Records excerpted from a collection:
══════
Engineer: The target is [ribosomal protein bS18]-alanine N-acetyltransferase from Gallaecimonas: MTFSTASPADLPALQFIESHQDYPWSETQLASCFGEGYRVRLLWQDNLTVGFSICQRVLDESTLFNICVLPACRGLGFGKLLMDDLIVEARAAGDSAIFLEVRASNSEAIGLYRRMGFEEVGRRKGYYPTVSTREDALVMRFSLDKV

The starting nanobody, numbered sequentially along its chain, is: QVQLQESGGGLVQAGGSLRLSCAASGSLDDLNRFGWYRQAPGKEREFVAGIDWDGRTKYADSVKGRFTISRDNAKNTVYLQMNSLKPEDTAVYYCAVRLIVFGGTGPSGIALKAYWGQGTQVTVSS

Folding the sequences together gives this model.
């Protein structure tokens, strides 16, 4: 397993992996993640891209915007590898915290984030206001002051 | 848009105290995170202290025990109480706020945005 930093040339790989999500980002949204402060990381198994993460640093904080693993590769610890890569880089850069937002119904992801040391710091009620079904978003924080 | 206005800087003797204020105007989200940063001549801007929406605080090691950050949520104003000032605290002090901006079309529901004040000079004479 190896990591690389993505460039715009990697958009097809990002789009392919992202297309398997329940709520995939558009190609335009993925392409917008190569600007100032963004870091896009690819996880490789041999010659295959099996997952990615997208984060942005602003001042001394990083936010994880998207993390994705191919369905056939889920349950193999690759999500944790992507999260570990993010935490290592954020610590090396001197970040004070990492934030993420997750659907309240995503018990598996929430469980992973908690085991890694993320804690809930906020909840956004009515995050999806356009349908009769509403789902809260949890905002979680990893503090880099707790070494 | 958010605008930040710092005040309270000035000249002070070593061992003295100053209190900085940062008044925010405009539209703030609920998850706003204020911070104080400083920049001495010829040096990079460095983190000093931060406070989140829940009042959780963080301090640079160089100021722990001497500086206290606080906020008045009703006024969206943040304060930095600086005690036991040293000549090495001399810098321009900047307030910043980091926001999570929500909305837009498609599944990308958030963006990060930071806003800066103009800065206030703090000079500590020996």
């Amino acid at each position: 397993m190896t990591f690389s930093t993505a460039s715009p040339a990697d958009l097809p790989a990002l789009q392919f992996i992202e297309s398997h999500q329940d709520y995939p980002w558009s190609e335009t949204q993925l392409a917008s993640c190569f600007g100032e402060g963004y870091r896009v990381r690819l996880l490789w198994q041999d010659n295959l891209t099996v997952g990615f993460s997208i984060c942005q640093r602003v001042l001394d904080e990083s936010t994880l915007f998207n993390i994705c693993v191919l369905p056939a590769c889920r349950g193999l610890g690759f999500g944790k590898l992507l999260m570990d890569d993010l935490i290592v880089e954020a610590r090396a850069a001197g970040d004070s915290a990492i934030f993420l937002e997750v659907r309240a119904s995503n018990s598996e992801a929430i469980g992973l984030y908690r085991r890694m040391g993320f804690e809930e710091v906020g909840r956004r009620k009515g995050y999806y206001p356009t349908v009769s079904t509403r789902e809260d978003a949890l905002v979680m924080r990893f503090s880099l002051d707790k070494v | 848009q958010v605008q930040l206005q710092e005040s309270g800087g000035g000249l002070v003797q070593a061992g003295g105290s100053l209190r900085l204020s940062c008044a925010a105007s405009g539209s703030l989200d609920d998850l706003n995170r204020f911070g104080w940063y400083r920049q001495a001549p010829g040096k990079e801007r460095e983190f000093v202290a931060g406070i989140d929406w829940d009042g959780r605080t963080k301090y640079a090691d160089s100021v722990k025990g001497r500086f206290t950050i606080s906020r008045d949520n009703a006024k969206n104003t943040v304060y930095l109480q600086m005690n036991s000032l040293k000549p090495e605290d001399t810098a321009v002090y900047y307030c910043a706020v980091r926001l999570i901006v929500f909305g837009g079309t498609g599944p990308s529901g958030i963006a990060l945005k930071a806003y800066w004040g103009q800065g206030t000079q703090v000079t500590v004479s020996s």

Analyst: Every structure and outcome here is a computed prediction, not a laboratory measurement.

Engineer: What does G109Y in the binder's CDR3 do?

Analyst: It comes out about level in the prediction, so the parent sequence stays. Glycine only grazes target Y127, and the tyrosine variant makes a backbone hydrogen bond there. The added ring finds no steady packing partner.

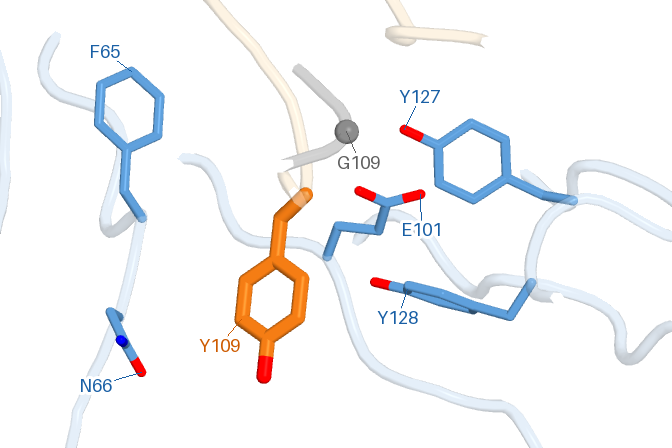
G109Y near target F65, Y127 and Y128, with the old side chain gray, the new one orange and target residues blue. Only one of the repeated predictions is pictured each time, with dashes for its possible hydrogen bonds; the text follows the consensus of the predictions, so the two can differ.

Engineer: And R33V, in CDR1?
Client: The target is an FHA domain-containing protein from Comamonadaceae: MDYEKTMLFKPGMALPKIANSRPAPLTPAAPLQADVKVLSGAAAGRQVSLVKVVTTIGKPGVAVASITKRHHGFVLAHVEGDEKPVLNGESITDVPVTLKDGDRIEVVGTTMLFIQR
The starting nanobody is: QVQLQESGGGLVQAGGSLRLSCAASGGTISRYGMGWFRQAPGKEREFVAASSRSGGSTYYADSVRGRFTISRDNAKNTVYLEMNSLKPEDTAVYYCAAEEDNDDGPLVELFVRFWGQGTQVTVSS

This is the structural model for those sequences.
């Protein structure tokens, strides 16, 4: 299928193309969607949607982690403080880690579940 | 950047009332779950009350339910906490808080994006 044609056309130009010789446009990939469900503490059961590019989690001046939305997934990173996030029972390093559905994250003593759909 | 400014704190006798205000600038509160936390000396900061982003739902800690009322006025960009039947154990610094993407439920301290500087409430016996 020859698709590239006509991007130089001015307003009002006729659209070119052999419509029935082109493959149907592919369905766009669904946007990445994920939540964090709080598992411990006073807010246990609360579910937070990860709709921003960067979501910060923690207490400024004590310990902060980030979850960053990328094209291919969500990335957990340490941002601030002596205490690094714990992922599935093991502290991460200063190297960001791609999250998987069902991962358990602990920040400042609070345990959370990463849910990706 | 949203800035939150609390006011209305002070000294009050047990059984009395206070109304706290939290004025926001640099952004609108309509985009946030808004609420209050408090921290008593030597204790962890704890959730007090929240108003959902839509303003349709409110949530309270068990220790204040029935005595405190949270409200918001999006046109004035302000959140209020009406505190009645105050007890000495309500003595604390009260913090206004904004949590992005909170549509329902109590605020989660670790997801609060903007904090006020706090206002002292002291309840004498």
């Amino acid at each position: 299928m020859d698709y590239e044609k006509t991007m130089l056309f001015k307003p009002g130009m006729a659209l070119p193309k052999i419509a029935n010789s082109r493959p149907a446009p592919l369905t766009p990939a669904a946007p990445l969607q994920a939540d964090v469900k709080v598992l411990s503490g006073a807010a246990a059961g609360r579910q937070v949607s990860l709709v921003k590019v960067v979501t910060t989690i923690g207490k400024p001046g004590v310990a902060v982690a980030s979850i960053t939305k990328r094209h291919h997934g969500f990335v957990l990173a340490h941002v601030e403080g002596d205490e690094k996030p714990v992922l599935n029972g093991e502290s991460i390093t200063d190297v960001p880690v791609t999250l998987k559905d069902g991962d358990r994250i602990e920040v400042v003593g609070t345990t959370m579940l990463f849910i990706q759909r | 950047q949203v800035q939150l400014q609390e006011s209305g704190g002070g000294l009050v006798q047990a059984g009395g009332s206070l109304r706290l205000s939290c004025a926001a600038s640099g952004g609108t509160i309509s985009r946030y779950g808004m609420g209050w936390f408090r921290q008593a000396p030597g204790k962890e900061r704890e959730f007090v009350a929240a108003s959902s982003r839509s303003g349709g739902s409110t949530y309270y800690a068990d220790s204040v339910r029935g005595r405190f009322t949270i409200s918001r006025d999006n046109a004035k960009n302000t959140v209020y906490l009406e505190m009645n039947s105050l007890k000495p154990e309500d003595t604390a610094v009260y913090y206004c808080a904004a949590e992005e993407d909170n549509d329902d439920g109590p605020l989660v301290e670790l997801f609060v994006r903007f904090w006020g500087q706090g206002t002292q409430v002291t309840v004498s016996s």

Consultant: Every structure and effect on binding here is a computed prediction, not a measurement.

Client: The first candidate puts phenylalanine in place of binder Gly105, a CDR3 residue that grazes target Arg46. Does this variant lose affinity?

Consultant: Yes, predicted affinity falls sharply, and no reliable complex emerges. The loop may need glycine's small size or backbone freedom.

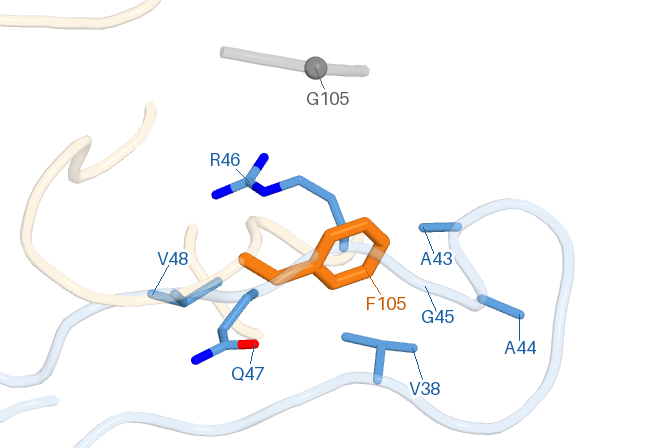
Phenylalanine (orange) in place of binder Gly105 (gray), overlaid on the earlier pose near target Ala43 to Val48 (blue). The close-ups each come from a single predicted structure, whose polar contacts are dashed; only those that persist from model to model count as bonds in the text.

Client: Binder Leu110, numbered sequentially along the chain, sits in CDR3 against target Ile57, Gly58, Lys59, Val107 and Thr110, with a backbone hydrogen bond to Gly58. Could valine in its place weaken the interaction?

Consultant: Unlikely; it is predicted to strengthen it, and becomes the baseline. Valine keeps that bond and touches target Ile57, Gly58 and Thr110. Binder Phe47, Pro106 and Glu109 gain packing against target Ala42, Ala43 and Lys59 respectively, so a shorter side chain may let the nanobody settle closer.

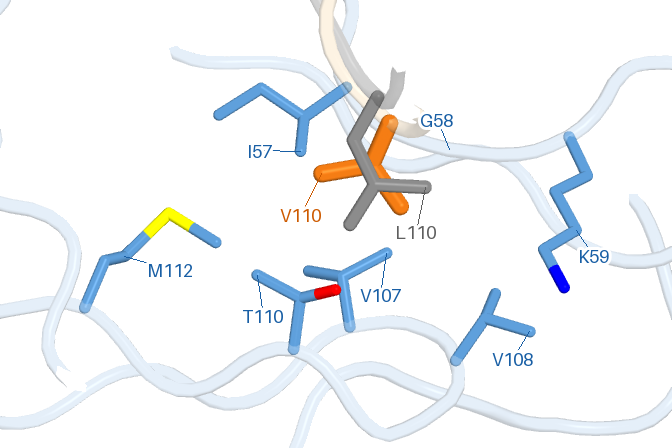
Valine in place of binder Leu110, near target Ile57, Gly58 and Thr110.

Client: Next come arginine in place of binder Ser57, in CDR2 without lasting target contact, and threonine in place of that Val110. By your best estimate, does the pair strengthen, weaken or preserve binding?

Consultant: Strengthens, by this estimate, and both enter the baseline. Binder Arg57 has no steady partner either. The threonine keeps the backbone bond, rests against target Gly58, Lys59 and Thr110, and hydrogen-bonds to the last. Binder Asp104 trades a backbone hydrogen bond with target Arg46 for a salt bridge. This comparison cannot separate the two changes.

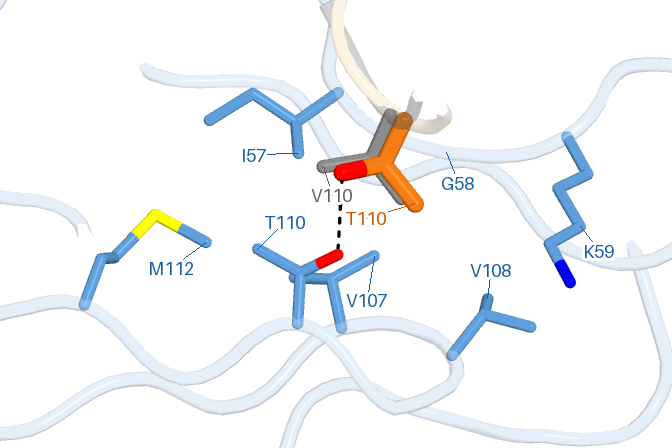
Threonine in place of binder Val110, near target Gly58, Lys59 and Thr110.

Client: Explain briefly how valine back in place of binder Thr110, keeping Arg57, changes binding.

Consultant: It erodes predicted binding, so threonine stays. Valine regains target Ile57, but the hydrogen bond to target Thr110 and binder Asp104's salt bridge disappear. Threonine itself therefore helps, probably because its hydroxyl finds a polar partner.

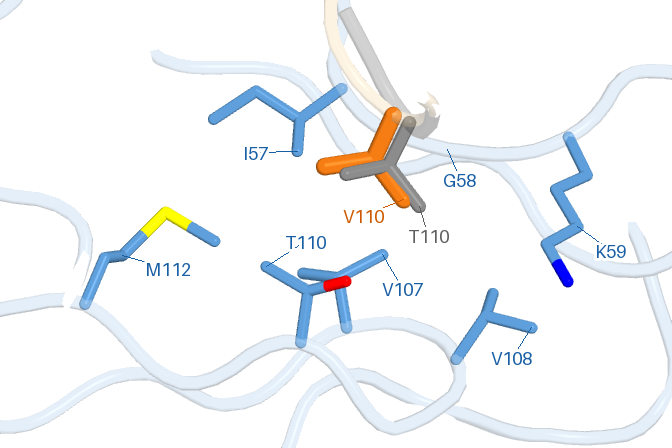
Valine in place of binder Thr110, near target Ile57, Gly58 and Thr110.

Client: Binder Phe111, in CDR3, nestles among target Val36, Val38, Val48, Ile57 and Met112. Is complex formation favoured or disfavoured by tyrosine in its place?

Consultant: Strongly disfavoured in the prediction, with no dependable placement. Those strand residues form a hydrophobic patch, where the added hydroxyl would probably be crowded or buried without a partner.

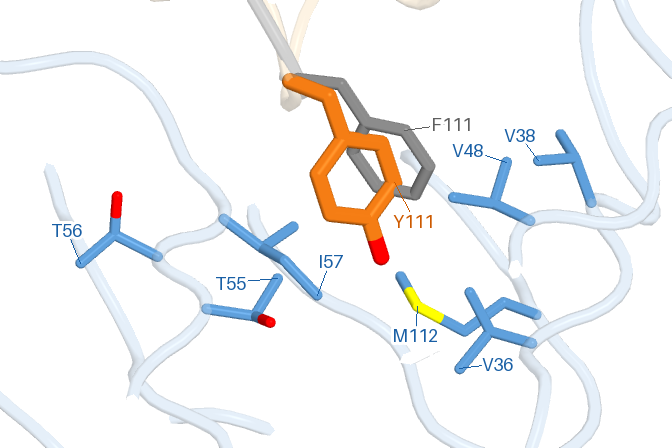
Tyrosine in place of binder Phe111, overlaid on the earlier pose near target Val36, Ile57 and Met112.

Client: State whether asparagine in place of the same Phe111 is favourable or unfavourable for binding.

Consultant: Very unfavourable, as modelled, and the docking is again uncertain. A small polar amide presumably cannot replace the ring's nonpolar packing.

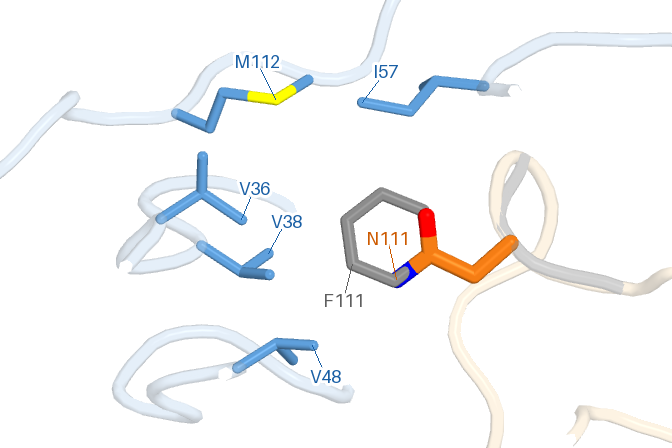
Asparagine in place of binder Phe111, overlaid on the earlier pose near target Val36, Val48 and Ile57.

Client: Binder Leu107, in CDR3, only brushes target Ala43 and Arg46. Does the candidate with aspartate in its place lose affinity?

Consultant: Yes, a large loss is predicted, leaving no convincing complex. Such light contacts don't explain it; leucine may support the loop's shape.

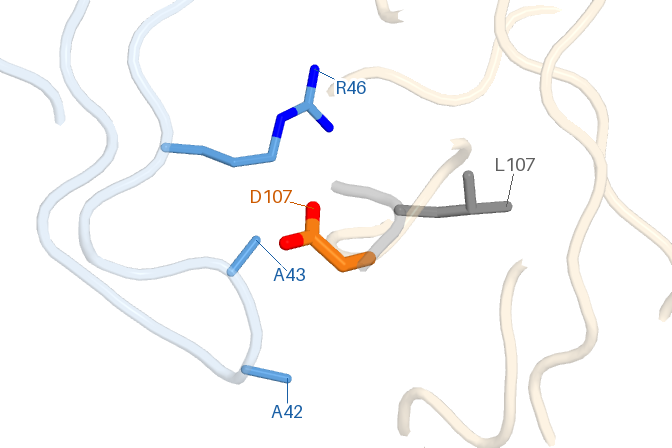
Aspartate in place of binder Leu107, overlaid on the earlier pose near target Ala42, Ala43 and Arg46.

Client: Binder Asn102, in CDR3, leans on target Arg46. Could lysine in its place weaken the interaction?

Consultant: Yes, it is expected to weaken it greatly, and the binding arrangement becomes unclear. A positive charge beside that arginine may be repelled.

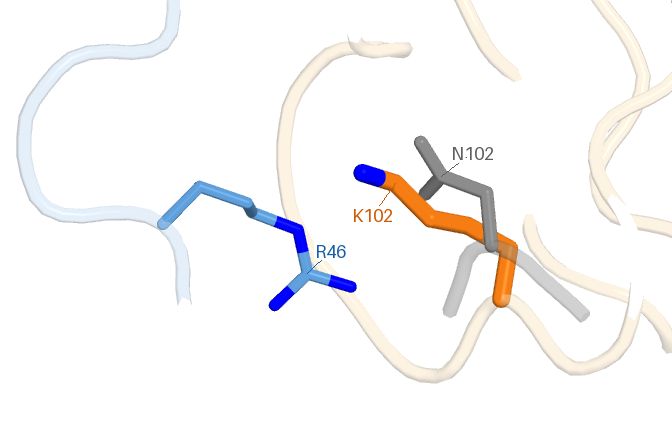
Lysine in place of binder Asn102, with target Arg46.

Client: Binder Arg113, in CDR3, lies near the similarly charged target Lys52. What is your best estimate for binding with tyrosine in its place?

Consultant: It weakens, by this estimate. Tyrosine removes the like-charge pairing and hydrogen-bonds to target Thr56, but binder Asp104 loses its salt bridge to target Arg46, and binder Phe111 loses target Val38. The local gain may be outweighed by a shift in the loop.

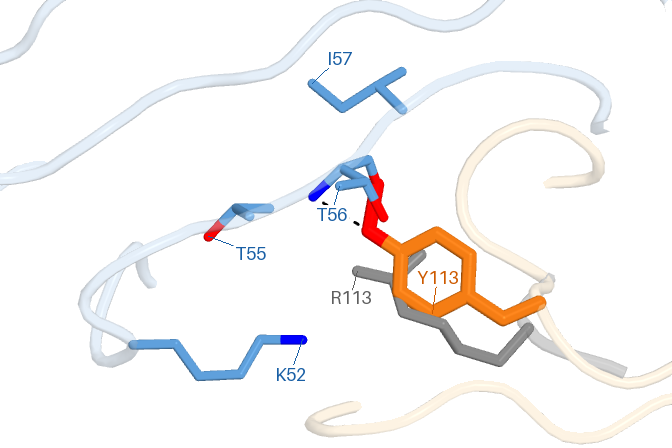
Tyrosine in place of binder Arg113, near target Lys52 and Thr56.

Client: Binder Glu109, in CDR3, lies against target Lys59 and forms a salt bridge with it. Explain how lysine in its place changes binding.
══════
Scan the data for the word "orange" and copy every line where it shows up.

Result below –
G109Y near target F65, Y127 and Y128, with the old side chain gray, the new one orange and target residues blue. Only one of the repeated predictions is pictured each time, with dashes for its possible hydrogen bonds; the text follows the consensus of the predictions, so the two can differ.
Phenylalanine (orange) in place of binder Gly105 (gray), overlaid on the earlier pose near target Ala43 to Val48 (blue). The close-ups each come from a single predicted structure, whose polar contacts are dashed; only those that persist from model to model count as bonds in the text.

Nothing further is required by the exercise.